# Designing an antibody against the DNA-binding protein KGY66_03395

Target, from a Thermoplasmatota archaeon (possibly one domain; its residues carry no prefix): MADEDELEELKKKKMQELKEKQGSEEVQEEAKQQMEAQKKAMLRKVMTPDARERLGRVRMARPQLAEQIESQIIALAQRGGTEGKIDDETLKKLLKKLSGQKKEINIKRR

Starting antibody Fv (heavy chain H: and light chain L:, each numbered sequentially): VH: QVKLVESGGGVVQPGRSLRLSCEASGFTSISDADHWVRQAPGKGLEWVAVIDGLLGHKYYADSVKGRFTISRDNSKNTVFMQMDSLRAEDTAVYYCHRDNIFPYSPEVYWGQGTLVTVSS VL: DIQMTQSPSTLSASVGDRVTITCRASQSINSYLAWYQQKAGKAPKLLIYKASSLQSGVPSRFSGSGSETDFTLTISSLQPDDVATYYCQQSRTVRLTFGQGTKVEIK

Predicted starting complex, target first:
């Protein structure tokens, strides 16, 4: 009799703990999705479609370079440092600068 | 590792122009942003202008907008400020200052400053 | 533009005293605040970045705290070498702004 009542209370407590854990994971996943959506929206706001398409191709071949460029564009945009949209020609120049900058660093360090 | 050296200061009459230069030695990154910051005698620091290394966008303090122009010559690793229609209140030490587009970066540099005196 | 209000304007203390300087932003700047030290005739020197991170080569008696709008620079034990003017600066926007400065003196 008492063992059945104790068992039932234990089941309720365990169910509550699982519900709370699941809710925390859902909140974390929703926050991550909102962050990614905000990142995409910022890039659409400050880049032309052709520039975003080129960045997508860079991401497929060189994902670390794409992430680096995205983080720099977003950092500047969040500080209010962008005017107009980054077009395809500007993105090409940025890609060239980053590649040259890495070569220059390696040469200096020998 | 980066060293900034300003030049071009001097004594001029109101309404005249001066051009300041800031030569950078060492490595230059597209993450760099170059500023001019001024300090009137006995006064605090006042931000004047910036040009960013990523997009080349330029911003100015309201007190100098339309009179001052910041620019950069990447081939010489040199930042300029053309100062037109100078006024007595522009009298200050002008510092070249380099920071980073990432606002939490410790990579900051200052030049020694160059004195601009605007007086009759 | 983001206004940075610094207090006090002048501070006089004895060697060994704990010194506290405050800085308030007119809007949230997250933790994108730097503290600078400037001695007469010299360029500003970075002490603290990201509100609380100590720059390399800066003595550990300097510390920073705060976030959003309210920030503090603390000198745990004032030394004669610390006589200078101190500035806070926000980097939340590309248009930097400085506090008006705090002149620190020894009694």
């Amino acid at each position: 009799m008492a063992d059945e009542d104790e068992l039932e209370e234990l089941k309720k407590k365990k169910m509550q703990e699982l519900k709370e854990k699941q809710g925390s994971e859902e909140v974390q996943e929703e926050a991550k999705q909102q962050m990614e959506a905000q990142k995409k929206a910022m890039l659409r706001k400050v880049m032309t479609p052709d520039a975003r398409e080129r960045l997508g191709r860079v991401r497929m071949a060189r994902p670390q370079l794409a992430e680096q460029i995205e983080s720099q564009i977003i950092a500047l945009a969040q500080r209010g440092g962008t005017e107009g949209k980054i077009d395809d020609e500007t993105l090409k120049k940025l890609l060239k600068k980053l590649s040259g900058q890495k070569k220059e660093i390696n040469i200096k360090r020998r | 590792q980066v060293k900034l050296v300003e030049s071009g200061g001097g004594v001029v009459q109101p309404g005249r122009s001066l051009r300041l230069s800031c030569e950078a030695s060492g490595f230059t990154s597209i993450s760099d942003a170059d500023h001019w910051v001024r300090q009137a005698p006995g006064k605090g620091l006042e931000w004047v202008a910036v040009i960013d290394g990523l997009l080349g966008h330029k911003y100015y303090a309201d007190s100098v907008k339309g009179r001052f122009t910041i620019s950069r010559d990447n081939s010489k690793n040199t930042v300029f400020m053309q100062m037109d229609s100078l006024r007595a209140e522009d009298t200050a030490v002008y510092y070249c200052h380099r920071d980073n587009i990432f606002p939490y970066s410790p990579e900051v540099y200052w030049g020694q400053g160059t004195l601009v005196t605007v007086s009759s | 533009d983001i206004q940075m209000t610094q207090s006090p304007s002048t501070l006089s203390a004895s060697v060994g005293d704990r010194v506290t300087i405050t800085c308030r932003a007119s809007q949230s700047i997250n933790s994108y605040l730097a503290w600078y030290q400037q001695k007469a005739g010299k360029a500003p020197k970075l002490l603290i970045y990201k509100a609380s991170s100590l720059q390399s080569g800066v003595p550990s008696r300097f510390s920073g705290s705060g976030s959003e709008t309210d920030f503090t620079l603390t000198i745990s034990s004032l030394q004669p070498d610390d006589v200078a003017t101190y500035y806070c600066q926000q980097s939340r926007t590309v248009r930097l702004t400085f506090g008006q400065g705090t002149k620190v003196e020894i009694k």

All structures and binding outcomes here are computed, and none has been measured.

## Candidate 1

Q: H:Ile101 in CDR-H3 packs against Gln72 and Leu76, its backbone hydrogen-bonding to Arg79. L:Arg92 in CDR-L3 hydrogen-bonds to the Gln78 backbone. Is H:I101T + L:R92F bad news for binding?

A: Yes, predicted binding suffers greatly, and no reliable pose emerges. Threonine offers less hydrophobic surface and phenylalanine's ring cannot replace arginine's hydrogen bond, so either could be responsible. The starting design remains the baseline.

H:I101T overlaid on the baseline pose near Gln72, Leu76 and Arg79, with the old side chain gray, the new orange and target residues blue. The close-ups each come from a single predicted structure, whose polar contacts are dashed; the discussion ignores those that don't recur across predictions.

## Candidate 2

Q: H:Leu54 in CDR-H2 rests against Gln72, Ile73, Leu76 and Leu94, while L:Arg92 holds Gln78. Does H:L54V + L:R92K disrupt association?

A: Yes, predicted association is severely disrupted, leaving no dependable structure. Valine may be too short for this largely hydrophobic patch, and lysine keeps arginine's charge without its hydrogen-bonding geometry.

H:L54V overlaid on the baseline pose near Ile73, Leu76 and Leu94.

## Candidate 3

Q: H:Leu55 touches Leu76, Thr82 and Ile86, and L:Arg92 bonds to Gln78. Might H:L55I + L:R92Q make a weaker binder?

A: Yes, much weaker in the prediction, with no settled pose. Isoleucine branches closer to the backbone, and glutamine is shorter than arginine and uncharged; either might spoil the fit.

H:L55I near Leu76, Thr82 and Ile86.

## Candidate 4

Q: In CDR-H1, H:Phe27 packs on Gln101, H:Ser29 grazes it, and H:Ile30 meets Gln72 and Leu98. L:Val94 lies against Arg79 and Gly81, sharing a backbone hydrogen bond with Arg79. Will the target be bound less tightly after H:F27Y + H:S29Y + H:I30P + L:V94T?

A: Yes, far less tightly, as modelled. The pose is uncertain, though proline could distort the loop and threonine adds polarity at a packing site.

──────────

§ **Task statement**:
Output the whole listing exactly as given.

§ **Finished exercise**:
# Designing an antibody against the DNA-binding protein KGY66_03395

Target, from a Thermoplasmatota archaeon (possibly one domain; its residues carry no prefix): MADEDELEELKKKKMQELKEKQGSEEVQEEAKQQMEAQKKAMLRKVMTPDARERLGRVRMARPQLAEQIESQIIALAQRGGTEGKIDDETLKKLLKKLSGQKKEINIKRR

Starting antibody Fv (heavy chain H: and light chain L:, each numbered sequentially): VH: QVKLVESGGGVVQPGRSLRLSCEASGFTSISDADHWVRQAPGKGLEWVAVIDGLLGHKYYADSVKGRFTISRDNSKNTVFMQMDSLRAEDTAVYYCHRDNIFPYSPEVYWGQGTLVTVSS VL: DIQMTQSPSTLSASVGDRVTITCRASQSINSYLAWYQQKAGKAPKLLIYKASSLQSGVPSRFSGSGSETDFTLTISSLQPDDVATYYCQQSRTVRLTFGQGTKVEIK

Predicted starting complex, target first:
């Protein structure tokens, strides 16, 4: 009799703990999705479609370079440092600068 | 590792122009942003202008907008400020200052400053 | 533009005293605040970045705290070498702004 009542209370407590854990994971996943959506929206706001398409191709071949460029564009945009949209020609120049900058660093360090 | 050296200061009459230069030695990154910051005698620091290394966008303090122009010559690793229609209140030490587009970066540099005196 | 209000304007203390300087932003700047030290005739020197991170080569008696709008620079034990003017600066926007400065003196 008492063992059945104790068992039932234990089941309720365990169910509550699982519900709370699941809710925390859902909140974390929703926050991550909102962050990614905000990142995409910022890039659409400050880049032309052709520039975003080129960045997508860079991401497929060189994902670390794409992430680096995205983080720099977003950092500047969040500080209010962008005017107009980054077009395809500007993105090409940025890609060239980053590649040259890495070569220059390696040469200096020998 | 980066060293900034300003030049071009001097004594001029109101309404005249001066051009300041800031030569950078060492490595230059597209993450760099170059500023001019001024300090009137006995006064605090006042931000004047910036040009960013990523997009080349330029911003100015309201007190100098339309009179001052910041620019950069990447081939010489040199930042300029053309100062037109100078006024007595522009009298200050002008510092070249380099920071980073990432606002939490410790990579900051200052030049020694160059004195601009605007007086009759 | 983001206004940075610094207090006090002048501070006089004895060697060994704990010194506290405050800085308030007119809007949230997250933790994108730097503290600078400037001695007469010299360029500003970075002490603290990201509100609380100590720059390399800066003595550990300097510390920073705060976030959003309210920030503090603390000198745990004032030394004669610390006589200078101190500035806070926000980097939340590309248009930097400085506090008006705090002149620190020894009694």
């Amino acid at each position: 009799m008492a063992d059945e009542d104790e068992l039932e209370e234990l089941k309720k407590k365990k169910m509550q703990e699982l519900k709370e854990k699941q809710g925390s994971e859902e909140v974390q996943e929703e926050a991550k999705q909102q962050m990614e959506a905000q990142k995409k929206a910022m890039l659409r706001k400050v880049m032309t479609p052709d520039a975003r398409e080129r960045l997508g191709r860079v991401r497929m071949a060189r994902p670390q370079l794409a992430e680096q460029i995205e983080s720099q564009i977003i950092a500047l945009a969040q500080r209010g440092g962008t005017e107009g949209k980054i077009d395809d020609e500007t993105l090409k120049k940025l890609l060239k600068k980053l590649s040259g900058q890495k070569k220059e660093i390696n040469i200096k360090r020998r | 590792q980066v060293k900034l050296v300003e030049s071009g200061g001097g004594v001029v009459q109101p309404g005249r122009s001066l051009r300041l230069s800031c030569e950078a030695s060492g490595f230059t990154s597209i993450s760099d942003a170059d500023h001019w910051v001024r300090q009137a005698p006995g006064k605090g620091l006042e931000w004047v202008a910036v040009i960013d290394g990523l997009l080349g966008h330029k911003y100015y303090a309201d007190s100098v907008k339309g009179r001052f122009t910041i620019s950069r010559d990447n081939s010489k690793n040199t930042v300029f400020m053309q100062m037109d229609s100078l006024r007595a209140e522009d009298t200050a030490v002008y510092y070249c200052h380099r920071d980073n587009i990432f606002p939490y970066s410790p990579e900051v540099y200052w030049g020694q400053g160059t004195l601009v005196t605007v007086s009759s | 533009d983001i206004q940075m209000t610094q207090s006090p304007s002048t501070l006089s203390a004895s060697v060994g005293d704990r010194v506290t300087i405050t800085c308030r932003a007119s809007q949230s700047i997250n933790s994108y605040l730097a503290w600078y030290q400037q001695k007469a005739g010299k360029a500003p020197k970075l002490l603290i970045y990201k509100a609380s991170s100590l720059q390399s080569g800066v003595p550990s008696r300097f510390s920073g705290s705060g976030s959003e709008t309210d920030f503090t620079l603390t000198i745990s034990s004032l030394q004669p070498d610390d006589v200078a003017t101190y500035y806070c600066q926000q980097s939340r926007t590309v248009r930097l702004t400085f506090g008006q400065g705090t002149k620190v003196e020894i009694k």

All structures and binding outcomes here are computed, and none has been measured.

## Candidate 1

Q: H:Ile101 in CDR-H3 packs against Gln72 and Leu76, its backbone hydrogen-bonding to Arg79. L:Arg92 in CDR-L3 hydrogen-bonds to the Gln78 backbone. Is H:I101T + L:R92F bad news for binding?

A: Yes, predicted binding suffers greatly, and no reliable pose emerges. Threonine offers less hydrophobic surface and phenylalanine's ring cannot replace arginine's hydrogen bond, so either could be responsible. The starting design remains the baseline.

H:I101T overlaid on the baseline pose near Gln72, Leu76 and Arg79, with the old side chain gray, the new orange and target residues blue. The close-ups each come from a single predicted structure, whose polar contacts are dashed; the discussion ignores those that don't recur across predictions.

## Candidate 2

Q: H:Leu54 in CDR-H2 rests against Gln72, Ile73, Leu76 and Leu94, while L:Arg92 holds Gln78. Does H:L54V + L:R92K disrupt association?

A: Yes, predicted association is severely disrupted, leaving no dependable structure. Valine may be too short for this largely hydrophobic patch, and lysine keeps arginine's charge without its hydrogen-bonding geometry.

H:L54V overlaid on the baseline pose near Ile73, Leu76 and Leu94.

## Candidate 3

Q: H:Leu55 touches Leu76, Thr82 and Ile86, and L:Arg92 bonds to Gln78. Might H:L55I + L:R92Q make a weaker binder?

A: Yes, much weaker in the prediction, with no settled pose. Isoleucine branches closer to the backbone, and glutamine is shorter than arginine and uncharged; either might spoil the fit.

H:L55I near Leu76, Thr82 and Ile86.

## Candidate 4

Q: In CDR-H1, H:Phe27 packs on Gln101, H:Ser29 grazes it, and H:Ile30 meets Gln72 and Leu98. L:Val94 lies against Arg79 and Gly81, sharing a backbone hydrogen bond with Arg79. Will the target be bound less tightly after H:F27Y + H:S29Y + H:I30P + L:V94T?

A: Yes, far less tightly, as modelled. The pose is uncertain, though proline could distort the loop and threonine adds polarity at a packing site.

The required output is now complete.